Frequently asked questions
Can my executor open a safety deposit box without a court order in Ontario?
It depends on the bank and the box access arrangements made during your lifetime. Some institutions allow an executor to open the box with a death certificate and letters probate (the Certificate of Appointment); others require a court order first if the executor's name is not on the box. Speak with your bank while you are alive to understand their specific process — and consider adding your executor as a co-signatory.
Is a digital or electronic will valid in Ontario?
Ontario's estate legislation has historically required a formal written will with wet-ink signatures and witnesses. There have been temporary provisions allowing remote witnessing in certain circumstances, but the underlying requirement for an original document for probate purposes remains. Do not treat a digital-only document as a substitute for a properly executed paper will. Confirm the current rules with a lawyer.
What happens if no original will is found after I die?

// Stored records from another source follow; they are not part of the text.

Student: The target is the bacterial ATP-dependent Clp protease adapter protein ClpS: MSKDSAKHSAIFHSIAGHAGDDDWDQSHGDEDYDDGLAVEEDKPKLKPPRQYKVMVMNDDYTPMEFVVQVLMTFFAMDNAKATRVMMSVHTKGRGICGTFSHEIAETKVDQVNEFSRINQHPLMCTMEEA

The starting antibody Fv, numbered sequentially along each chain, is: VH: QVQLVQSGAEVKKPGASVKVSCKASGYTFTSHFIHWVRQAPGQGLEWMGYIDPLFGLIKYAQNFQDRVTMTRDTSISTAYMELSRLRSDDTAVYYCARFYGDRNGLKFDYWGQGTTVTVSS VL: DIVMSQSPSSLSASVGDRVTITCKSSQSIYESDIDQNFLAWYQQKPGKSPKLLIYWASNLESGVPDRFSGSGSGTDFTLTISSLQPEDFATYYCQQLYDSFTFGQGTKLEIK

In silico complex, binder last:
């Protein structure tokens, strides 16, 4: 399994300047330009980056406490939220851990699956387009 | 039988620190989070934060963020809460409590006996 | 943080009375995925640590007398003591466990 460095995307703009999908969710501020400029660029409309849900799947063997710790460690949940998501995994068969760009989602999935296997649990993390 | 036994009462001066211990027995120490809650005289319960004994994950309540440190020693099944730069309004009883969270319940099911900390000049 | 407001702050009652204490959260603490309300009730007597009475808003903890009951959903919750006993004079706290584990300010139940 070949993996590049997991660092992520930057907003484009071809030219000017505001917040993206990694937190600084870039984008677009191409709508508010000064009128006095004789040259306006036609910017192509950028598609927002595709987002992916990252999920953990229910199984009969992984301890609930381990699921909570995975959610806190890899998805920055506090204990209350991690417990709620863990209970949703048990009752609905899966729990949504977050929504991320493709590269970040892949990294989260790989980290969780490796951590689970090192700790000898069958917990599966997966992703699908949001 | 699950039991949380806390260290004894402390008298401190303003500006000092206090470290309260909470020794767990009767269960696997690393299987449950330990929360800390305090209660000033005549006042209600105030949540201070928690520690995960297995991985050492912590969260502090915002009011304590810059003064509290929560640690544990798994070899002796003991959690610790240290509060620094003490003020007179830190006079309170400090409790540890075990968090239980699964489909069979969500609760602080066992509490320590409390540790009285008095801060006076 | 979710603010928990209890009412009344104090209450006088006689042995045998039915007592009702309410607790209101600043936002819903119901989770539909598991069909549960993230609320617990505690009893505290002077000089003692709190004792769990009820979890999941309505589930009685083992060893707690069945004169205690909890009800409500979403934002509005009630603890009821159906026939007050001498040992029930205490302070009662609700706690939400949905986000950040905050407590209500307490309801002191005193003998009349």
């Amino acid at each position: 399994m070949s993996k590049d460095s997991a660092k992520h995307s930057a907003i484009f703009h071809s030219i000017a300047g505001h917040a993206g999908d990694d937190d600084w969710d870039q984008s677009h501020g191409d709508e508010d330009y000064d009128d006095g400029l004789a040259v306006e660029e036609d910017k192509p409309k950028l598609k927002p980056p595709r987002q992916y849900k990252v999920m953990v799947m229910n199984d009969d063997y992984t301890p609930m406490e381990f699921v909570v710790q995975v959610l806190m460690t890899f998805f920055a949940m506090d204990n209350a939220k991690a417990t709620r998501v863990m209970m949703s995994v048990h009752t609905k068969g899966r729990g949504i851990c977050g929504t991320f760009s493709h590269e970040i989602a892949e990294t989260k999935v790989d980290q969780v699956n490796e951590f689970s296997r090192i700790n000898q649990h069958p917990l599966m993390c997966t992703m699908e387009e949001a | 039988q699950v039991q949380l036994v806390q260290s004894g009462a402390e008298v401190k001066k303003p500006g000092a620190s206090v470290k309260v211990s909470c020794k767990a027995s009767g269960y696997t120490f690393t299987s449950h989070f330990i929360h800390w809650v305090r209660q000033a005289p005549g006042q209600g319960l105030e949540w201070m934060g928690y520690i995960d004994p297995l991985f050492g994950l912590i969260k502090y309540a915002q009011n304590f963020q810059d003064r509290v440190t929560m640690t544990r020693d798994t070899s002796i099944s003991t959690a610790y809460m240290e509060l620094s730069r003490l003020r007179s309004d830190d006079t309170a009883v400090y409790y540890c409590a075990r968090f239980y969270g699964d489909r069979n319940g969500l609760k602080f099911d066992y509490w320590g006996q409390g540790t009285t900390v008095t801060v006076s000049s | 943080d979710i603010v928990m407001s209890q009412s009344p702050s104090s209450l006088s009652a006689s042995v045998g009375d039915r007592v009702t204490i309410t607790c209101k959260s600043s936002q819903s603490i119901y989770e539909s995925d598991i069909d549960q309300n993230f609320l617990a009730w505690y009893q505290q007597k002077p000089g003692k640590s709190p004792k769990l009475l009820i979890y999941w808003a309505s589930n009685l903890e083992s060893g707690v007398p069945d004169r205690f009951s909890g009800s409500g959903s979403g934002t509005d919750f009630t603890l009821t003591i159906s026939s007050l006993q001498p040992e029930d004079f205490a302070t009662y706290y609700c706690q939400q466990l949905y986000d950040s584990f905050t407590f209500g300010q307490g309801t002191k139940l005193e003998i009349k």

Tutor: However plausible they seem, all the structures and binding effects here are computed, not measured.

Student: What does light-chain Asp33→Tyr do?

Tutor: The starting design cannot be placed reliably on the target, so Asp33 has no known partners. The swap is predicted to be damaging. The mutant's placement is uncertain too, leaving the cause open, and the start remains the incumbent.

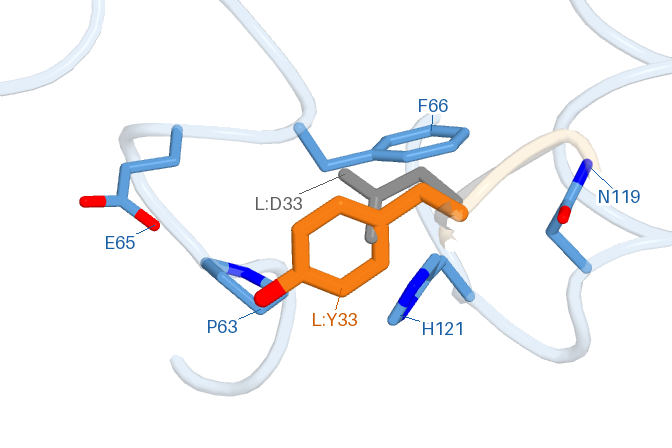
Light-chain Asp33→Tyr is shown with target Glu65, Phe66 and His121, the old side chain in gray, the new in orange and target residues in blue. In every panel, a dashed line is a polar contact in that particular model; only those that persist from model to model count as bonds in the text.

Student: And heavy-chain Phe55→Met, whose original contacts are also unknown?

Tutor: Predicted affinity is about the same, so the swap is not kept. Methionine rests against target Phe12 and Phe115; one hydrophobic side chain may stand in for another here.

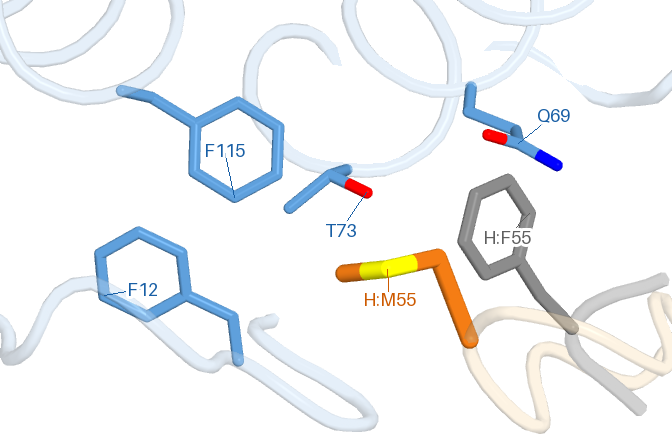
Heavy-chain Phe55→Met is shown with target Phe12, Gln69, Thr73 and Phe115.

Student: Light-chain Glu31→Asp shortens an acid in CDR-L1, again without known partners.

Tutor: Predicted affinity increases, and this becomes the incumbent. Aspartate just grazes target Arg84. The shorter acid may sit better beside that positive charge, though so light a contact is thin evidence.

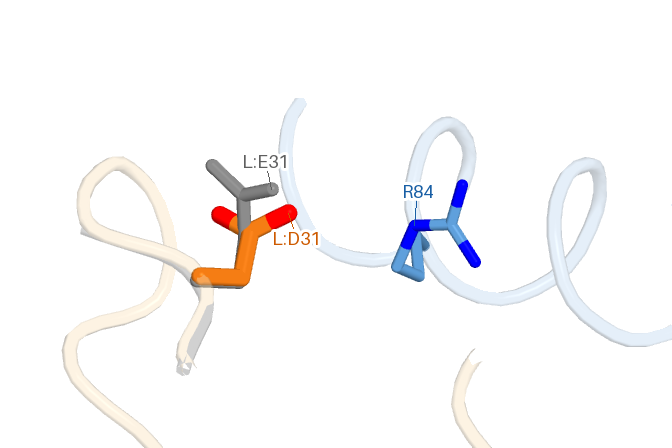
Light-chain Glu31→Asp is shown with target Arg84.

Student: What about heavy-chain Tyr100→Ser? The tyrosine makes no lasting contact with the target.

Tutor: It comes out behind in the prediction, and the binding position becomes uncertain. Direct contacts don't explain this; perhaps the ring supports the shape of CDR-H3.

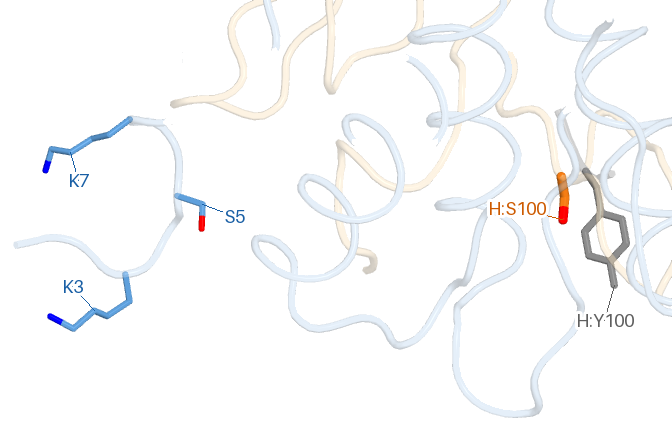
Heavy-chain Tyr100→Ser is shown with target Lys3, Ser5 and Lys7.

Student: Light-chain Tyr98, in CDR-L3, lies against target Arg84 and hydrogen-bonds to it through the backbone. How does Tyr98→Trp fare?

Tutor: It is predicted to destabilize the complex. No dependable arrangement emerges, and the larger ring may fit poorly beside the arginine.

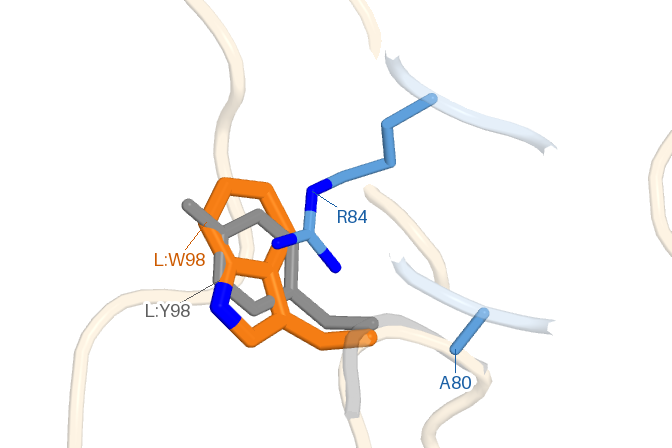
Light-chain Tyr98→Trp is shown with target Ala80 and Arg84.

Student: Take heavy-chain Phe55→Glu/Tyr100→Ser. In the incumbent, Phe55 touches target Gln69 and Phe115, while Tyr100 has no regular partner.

Ontario law presumes a will that cannot be found was revoked by the testator. The estate is then treated as an intestacy and distributed under the province's succession legislation, which divides assets among spouses and blood relatives in a fixed order. This may or may not match your actual wishes — which is a strong argument for keeping your original will in a known, communicated location.
How do I file a will with the Ontario Superior Court of Justice?
Contact your local Superior Court of Justice courthouse directly to obtain the current procedure and required forms. The process involves submitting the original will in a sealed envelope with identifying information. Fees and administrative steps are set by the court and can change; always verify the current requirements before filing.